Records from a data collection
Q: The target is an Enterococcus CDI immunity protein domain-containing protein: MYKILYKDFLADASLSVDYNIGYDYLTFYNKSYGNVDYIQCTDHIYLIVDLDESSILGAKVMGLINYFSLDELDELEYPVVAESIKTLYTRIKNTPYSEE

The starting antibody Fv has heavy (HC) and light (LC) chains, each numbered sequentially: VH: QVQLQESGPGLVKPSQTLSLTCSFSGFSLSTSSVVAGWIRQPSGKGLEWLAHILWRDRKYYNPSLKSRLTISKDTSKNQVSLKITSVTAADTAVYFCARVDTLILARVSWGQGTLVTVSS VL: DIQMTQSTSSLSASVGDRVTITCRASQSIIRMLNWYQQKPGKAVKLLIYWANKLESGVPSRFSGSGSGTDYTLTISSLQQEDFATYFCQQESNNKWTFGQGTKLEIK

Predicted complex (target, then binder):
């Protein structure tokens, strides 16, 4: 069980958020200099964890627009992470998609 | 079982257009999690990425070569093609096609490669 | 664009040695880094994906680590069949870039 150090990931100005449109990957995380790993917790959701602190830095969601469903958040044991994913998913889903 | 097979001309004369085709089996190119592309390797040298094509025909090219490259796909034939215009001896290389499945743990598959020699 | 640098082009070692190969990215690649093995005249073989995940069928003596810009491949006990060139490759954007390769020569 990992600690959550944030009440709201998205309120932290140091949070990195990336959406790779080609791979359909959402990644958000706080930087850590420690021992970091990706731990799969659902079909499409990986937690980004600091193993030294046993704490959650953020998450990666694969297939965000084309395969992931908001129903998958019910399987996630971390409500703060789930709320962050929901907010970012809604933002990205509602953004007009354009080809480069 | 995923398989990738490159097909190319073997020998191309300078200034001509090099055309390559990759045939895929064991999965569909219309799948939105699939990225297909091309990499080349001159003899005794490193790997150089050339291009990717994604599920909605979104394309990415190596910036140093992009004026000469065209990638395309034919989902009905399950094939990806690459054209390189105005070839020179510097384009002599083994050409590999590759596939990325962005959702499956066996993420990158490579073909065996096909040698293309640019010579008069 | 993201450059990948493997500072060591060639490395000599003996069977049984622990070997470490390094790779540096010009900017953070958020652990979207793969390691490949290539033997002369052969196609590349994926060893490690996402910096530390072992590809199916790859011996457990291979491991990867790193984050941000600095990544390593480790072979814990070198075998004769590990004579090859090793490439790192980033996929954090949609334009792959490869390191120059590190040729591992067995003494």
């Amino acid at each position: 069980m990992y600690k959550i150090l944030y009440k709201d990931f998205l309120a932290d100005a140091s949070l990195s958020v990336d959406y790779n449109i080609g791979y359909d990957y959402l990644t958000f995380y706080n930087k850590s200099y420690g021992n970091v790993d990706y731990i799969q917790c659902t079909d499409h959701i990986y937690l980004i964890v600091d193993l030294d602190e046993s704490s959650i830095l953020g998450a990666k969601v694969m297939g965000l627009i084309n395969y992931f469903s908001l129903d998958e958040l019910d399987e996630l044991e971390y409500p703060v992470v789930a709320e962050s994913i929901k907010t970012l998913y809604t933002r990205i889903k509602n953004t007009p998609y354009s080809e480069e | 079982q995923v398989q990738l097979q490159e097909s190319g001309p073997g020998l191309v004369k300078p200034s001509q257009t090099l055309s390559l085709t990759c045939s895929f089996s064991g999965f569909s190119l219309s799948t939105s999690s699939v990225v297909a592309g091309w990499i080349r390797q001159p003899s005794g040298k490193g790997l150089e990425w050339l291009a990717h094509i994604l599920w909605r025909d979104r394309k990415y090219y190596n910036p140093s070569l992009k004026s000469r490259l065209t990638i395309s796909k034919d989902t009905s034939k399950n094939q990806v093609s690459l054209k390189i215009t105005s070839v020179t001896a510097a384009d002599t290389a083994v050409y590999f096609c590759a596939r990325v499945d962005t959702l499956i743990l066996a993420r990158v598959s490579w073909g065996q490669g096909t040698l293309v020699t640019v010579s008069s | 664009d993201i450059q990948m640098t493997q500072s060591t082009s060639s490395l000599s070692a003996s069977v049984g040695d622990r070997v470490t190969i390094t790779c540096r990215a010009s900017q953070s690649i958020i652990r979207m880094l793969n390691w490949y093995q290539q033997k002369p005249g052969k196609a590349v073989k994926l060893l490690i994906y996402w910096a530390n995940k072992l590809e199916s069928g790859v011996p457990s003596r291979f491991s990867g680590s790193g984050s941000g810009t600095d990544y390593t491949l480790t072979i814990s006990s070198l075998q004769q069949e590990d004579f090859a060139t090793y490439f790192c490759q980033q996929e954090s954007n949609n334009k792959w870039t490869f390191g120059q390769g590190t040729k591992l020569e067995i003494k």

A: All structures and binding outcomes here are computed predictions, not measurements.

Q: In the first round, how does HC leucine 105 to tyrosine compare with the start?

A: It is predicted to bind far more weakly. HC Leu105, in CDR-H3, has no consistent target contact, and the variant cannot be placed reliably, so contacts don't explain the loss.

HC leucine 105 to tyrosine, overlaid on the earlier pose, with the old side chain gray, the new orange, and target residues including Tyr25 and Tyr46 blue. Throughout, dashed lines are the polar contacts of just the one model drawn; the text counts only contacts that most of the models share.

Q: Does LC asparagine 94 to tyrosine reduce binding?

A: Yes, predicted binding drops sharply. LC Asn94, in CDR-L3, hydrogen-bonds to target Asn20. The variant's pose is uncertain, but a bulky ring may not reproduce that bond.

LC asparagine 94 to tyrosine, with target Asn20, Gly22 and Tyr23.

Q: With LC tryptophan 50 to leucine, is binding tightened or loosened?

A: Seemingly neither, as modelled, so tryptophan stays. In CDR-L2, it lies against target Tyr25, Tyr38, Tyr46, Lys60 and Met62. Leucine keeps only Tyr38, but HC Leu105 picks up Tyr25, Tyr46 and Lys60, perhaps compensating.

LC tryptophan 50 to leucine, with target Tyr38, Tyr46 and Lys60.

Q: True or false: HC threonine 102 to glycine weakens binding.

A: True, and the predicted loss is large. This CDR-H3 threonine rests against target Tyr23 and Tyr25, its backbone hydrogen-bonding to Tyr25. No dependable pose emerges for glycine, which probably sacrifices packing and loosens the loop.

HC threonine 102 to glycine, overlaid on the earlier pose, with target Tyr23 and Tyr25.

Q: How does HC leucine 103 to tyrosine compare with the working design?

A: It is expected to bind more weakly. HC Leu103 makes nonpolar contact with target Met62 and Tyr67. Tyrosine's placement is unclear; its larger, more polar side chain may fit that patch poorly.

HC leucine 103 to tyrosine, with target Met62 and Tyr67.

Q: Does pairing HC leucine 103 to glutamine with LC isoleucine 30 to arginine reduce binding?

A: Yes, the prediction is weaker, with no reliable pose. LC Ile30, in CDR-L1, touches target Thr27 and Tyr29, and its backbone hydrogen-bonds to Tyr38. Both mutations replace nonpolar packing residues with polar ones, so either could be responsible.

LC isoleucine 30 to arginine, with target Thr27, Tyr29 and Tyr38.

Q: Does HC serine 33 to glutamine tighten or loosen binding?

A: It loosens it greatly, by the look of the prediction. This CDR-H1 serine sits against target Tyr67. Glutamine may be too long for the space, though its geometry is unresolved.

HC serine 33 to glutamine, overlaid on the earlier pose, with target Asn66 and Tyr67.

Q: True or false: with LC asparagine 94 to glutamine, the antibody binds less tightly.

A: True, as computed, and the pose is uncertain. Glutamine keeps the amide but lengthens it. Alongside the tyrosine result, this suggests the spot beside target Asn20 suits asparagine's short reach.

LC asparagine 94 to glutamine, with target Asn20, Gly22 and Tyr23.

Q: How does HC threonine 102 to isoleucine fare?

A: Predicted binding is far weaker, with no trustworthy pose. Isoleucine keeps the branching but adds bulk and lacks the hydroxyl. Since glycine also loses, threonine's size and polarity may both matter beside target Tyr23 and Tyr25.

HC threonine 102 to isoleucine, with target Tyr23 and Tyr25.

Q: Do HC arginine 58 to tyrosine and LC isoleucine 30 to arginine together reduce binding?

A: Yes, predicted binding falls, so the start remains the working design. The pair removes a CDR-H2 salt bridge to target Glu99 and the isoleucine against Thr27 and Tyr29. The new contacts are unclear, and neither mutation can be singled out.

> [What the task asks] Begin with the line containing "HC leucine 103 to tyrosine, with" and retype it and each line after it through the end of the records, keeping them exact and including nothing more.

> [Response to the exercise]
HC leucine 103 to tyrosine, with target Met62 and Tyr67.

Q: Does pairing HC leucine 103 to glutamine with LC isoleucine 30 to arginine reduce binding?

A: Yes, the prediction is weaker, with no reliable pose. LC Ile30, in CDR-L1, touches target Thr27 and Tyr29, and its backbone hydrogen-bonds to Tyr38. Both mutations replace nonpolar packing residues with polar ones, so either could be responsible.

LC isoleucine 30 to arginine, with target Thr27, Tyr29 and Tyr38.

Q: Does HC serine 33 to glutamine tighten or loosen binding?

A: It loosens it greatly, by the look of the prediction. This CDR-H1 serine sits against target Tyr67. Glutamine may be too long for the space, though its geometry is unresolved.

HC serine 33 to glutamine, overlaid on the earlier pose, with target Asn66 and Tyr67.

Q: True or false: with LC asparagine 94 to glutamine, the antibody binds less tightly.

A: True, as computed, and the pose is uncertain. Glutamine keeps the amide but lengthens it. Alongside the tyrosine result, this suggests the spot beside target Asn20 suits asparagine's short reach.

LC asparagine 94 to glutamine, with target Asn20, Gly22 and Tyr23.

Q: How does HC threonine 102 to isoleucine fare?

A: Predicted binding is far weaker, with no trustworthy pose. Isoleucine keeps the branching but adds bulk and lacks the hydroxyl. Since glycine also loses, threonine's size and polarity may both matter beside target Tyr23 and Tyr25.

HC threonine 102 to isoleucine, with target Tyr23 and Tyr25.

Q: Do HC arginine 58 to tyrosine and LC isoleucine 30 to arginine together reduce binding?

A: Yes, predicted binding falls, so the start remains the working design. The pair removes a CDR-H2 salt bridge to target Glu99 and the isoleucine against Thr27 and Tyr29. The new contacts are unclear, and neither mutation can be singled out.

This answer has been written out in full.